TASPEN telah menerima sejumlah laporan terkait upaya penipuan yang menargetkan data pribadi peserta, bahkan hingga membobol rekening. Modus-modus penipuan yang beredar sangat merugikan peserta. Berikut beberapa yang terpantau:
- Informasi Palsu soal Penyaluran Pensiun Hanya Lewat Kantor Pos
Berita bahwa penyaluran pensiun hanya melalui Kantor Pos adalah tidak benar. TASPEN bekerja sama dengan 44 mitra bayar, terdiri dari 43 perbankan dan 1 Kantor Pos, yang dipilih secara selektif untuk memberikan layanan terbaik dan merata. Peserta memiliki keleluasaan memilih mitra bayar sesuai kenyamanan masing-masing.
- Penipuan Bermodus Verifikasi dan Pembaruan Data
Peserta dihubungi oleh pihak yang mengaku sebagai karyawan TASPEN dan diminta memperbarui data pribadi melalui tautan yang dikirim via WhatsApp, SMS, atau email. Jika diklik, tautan tersebut mengarah ke situs palsu yang meniru aplikasi TASPEN dan merekam data seperti nomor rekening, NIP, NIK, PIN, hingga OTP.
- Janji Palsu Kenaikan Tunjangan Pensiun atau Bonus Dividen
Peserta dijanjikan kenaikan gaji pensiun, bonus tahunan, atau pembagian dividen. Pelaku meyakinkan peserta untuk mengakses tautan sebagai syarat pencairan dana. Faktanya, ini adalah upaya peretasan yang bisa menyebabkan kerugian finansial.
- Surat Tugas dan Edaran Palsu
Penipu membuat surat palsu dengan logo, kop surat, tanda tangan, bahkan barcode menyerupai surat resmi TASPEN. Surat ini disertai instruksi tertentu dengan ancaman penghentian manfaat jika tidak ditindaklanjuti.
- Modus Pengembalian Dana
TASPEN menegaskan tidak pernah meminta pengembalian dana dalam bentuk apapun dari peserta. Seluruh layanan TASPEN diberikan gratis tanpa pungutan biaya.
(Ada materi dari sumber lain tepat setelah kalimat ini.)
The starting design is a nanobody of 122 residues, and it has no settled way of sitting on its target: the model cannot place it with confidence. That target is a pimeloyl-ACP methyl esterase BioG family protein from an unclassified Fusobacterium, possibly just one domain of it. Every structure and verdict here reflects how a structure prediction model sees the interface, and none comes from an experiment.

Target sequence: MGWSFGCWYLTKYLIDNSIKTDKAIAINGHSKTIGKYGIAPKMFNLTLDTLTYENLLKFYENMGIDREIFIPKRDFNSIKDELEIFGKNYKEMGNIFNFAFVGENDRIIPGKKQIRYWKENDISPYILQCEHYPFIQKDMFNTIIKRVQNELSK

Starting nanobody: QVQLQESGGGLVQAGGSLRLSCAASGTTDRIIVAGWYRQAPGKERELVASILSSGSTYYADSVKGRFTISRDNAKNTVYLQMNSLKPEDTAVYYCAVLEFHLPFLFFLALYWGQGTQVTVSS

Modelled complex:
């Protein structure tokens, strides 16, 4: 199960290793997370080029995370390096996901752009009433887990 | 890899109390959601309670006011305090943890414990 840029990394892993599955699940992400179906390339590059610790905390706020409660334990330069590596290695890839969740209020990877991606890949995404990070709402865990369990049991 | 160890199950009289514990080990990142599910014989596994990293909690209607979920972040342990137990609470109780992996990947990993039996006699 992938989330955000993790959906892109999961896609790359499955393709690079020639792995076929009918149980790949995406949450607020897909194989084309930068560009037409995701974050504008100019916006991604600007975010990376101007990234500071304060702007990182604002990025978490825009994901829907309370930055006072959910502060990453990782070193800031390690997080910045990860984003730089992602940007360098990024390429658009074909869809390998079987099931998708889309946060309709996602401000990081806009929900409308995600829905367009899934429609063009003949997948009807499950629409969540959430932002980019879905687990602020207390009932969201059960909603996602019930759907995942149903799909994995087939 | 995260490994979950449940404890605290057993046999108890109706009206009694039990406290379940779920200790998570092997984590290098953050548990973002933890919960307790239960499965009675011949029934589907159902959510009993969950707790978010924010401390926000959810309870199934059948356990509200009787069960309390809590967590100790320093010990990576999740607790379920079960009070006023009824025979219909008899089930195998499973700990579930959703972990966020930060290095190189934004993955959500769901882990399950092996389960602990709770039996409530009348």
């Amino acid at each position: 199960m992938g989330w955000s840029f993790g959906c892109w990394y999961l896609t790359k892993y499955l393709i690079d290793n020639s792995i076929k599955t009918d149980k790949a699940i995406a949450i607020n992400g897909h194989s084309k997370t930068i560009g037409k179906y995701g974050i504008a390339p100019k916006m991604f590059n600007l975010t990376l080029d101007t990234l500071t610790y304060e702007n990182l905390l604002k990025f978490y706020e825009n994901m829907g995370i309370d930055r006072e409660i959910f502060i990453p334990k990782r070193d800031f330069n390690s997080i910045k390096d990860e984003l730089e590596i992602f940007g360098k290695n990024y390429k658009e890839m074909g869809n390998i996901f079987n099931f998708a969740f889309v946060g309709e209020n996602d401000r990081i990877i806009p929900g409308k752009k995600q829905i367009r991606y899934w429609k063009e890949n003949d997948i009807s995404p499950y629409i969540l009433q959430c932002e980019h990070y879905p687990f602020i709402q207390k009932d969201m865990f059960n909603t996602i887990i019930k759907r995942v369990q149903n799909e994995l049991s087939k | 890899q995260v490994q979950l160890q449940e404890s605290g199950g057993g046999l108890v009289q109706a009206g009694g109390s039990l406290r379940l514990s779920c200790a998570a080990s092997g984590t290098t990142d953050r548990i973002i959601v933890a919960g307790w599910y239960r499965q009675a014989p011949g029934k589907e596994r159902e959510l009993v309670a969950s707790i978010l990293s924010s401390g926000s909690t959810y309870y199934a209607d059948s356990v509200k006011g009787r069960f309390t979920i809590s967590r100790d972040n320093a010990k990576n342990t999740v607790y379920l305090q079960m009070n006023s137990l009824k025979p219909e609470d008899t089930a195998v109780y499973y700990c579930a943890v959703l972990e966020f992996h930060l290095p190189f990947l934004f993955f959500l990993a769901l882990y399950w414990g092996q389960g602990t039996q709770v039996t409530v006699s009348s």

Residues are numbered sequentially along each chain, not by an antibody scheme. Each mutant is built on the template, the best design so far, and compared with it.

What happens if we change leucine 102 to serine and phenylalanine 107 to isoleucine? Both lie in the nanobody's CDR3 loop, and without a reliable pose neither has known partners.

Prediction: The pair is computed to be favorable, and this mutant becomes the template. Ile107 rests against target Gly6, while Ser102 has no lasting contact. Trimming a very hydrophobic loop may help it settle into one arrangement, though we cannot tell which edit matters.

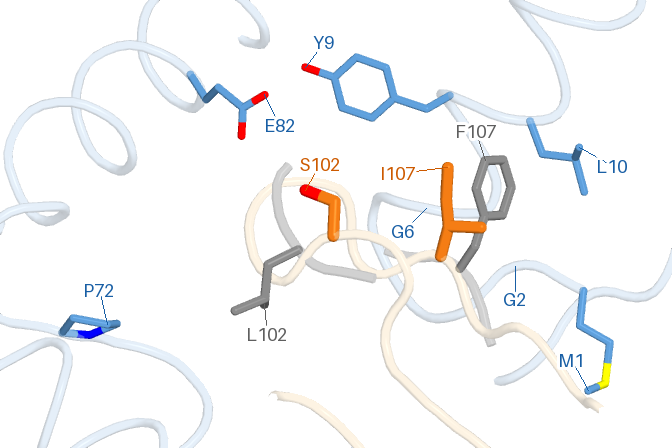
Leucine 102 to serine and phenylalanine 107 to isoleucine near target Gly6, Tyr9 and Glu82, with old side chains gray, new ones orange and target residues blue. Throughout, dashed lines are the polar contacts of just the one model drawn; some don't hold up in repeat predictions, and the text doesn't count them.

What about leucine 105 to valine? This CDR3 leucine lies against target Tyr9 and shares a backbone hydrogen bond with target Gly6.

Direktur Utama TASPEN, Rony Hanityo Aprianto, menyatakan keprihatinannya atas maraknya kasus penipuan digital yang menyasar peserta lansia.
“Kami memahami bahwa peserta, khususnya pensiunan, sangat rentan terhadap praktik penipuan digital. Untuk itu, TASPEN memperkuat sistem keamanan, mengembangkan layanan digital yang aman, dan terus mendorong edukasi sebagai perlindungan menyeluruh terhadap hak peserta,” ujar Rony.
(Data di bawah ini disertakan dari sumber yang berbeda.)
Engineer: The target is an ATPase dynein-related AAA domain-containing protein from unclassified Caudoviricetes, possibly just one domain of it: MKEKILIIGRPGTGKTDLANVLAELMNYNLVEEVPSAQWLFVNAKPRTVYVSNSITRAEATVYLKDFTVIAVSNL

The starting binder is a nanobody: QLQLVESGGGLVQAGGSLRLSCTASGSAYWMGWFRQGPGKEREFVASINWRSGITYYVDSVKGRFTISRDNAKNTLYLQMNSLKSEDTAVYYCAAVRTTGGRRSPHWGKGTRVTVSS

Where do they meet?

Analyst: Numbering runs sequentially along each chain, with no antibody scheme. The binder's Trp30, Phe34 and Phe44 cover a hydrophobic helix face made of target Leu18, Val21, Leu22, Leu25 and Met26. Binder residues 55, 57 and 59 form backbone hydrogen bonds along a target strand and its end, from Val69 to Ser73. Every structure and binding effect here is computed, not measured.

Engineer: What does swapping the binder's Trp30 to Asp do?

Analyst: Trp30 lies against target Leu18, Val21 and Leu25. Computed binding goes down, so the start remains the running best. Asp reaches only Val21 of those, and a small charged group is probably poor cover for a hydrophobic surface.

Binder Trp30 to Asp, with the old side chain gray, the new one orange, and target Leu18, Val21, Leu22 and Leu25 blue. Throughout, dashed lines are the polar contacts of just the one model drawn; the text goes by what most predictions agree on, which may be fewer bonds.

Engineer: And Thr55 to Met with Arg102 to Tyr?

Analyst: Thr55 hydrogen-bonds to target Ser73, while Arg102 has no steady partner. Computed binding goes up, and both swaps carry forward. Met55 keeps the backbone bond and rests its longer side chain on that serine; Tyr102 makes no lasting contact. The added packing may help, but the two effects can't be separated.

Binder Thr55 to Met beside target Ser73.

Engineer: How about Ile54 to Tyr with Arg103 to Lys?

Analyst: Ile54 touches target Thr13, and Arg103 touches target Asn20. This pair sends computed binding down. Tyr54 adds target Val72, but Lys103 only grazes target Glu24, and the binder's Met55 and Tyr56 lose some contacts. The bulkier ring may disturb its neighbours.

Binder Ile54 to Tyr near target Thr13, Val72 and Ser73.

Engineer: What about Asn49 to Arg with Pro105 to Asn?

Sebagai langkah preventif, TASPEN mengajak peserta menerapkan prinsip “Tahan, Pastikan, Laporkan”:
- Tahan – Analisis sebelum bertindak
Jangan langsung menanggapi pesan atau panggilan mencurigakan. Waspadai janji berlebihan, tekanan emosional, atau ajakan membuka tautan tanpa penjelasan.
- Pastikan – Verifikasi sebelum percaya
Periksa keaslian informasi melalui kanal resmi:
- Website: www.taspen.co.id
- Call Center: 1500 919
- Email: taspen@taspen.co.id
- Media Sosial: @taspen (Instagram, Twitter, Facebook)
- Laporkan – Bersama lawan penipuan
Laporkan segala bentuk penipuan kepada pihak berwenang atau melalui kanal pengaduan resmi TASPEN.
TASPEN berkomitmen penuh dalam memberikan layanan yang aman, transparan, dan terpercaya. Perusahaan terus memperkuat keamanan sistem informasi, meningkatkan literasi digital peserta, dan memastikan seluruh inovasi layanan menjunjung tinggi perlindungan data pribadi.
Komitmen ini sejalan dengan pilar transformasi Danantara Indonesia, serta mendukung visi strategis nasional dalam Asta Cita Presiden RI, khususnya dalam reformasi tata kelola dan perluasan perlindungan sosial.
TASPEN akan terus menjadi perusahaan yang andal, adaptif, dan proaktif dalam menjaga hak peserta serta berkontribusi bagi pembangunan Indonesia menuju Indonesia Emas 2045.